* **PROMPT**:
The copy should hold exactly the lines below from the one that contains "Engineer: In the" through the one that contains "Engineer: How would" and nothing else, so no pictures.

* **Dataset records**:
------------
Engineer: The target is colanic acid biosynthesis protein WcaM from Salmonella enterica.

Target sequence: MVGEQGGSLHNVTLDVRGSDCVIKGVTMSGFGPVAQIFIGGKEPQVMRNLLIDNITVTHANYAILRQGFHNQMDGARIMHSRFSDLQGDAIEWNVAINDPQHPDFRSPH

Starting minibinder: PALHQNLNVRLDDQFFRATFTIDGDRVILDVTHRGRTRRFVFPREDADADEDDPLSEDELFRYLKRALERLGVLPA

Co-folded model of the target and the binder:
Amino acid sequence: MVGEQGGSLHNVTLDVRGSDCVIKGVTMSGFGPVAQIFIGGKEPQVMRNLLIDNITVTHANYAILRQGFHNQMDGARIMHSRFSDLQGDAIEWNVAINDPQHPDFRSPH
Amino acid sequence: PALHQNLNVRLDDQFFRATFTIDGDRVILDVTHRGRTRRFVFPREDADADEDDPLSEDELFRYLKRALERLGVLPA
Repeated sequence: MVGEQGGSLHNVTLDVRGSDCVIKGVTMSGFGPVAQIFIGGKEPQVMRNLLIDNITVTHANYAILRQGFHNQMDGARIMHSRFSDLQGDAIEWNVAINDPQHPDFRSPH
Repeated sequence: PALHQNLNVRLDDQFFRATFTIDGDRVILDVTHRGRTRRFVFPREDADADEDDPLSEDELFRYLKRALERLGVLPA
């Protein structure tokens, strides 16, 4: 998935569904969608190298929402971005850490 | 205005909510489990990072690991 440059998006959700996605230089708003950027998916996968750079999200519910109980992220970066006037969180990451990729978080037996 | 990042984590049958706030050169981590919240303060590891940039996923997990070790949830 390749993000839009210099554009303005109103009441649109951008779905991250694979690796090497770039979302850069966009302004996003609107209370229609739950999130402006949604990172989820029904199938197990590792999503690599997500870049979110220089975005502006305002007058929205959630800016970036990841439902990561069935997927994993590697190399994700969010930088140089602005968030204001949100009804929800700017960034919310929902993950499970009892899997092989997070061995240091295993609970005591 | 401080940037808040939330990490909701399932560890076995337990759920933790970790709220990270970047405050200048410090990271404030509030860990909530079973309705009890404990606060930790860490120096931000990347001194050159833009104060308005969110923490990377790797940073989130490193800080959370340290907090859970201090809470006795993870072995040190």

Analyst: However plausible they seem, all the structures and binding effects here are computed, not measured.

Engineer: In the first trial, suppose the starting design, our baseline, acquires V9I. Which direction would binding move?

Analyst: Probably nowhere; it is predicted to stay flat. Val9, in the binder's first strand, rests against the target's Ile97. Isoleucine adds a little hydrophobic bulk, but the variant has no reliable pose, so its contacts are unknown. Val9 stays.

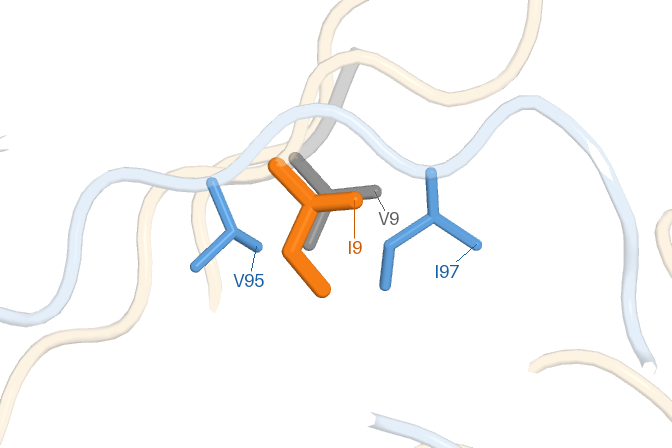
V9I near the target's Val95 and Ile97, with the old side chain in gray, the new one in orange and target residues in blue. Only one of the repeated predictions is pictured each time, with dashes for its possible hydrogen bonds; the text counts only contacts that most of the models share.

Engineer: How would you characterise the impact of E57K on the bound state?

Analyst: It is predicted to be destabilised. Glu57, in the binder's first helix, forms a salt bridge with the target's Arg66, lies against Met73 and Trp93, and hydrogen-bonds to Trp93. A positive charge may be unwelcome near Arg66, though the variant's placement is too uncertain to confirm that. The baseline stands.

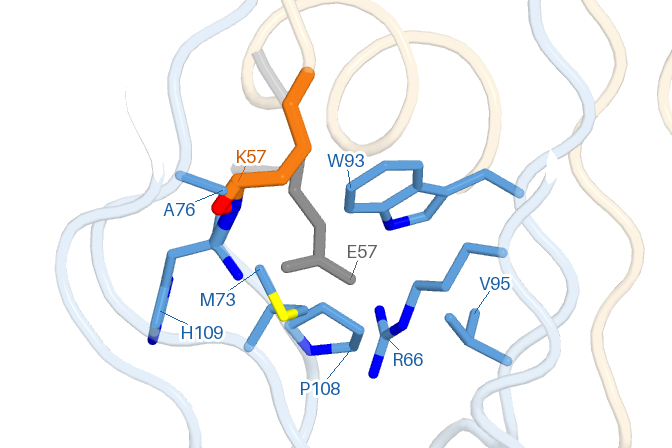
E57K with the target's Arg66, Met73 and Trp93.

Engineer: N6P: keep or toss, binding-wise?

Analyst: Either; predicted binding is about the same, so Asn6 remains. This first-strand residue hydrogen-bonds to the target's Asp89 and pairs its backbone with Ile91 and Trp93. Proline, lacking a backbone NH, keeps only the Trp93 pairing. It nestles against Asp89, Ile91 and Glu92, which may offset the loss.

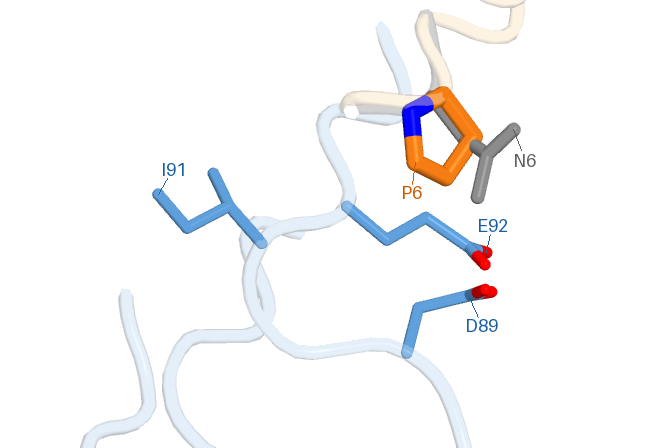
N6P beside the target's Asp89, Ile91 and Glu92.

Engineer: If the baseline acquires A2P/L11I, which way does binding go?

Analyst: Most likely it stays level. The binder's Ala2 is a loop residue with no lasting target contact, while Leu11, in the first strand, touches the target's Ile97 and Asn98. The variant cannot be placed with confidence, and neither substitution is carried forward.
------------
* **SOLUTION**:
Engineer: In the first trial, suppose the starting design, our baseline, acquires V9I. Which direction would binding move?

Analyst: Probably nowhere; it is predicted to stay flat. Val9, in the binder's first strand, rests against the target's Ile97. Isoleucine adds a little hydrophobic bulk, but the variant has no reliable pose, so its contacts are unknown. Val9 stays.

V9I near the target's Val95 and Ile97, with the old side chain in gray, the new one in orange and target residues in blue. Only one of the repeated predictions is pictured each time, with dashes for its possible hydrogen bonds; the text counts only contacts that most of the models share.

Engineer: How would you characterise the impact of E57K on the bound state?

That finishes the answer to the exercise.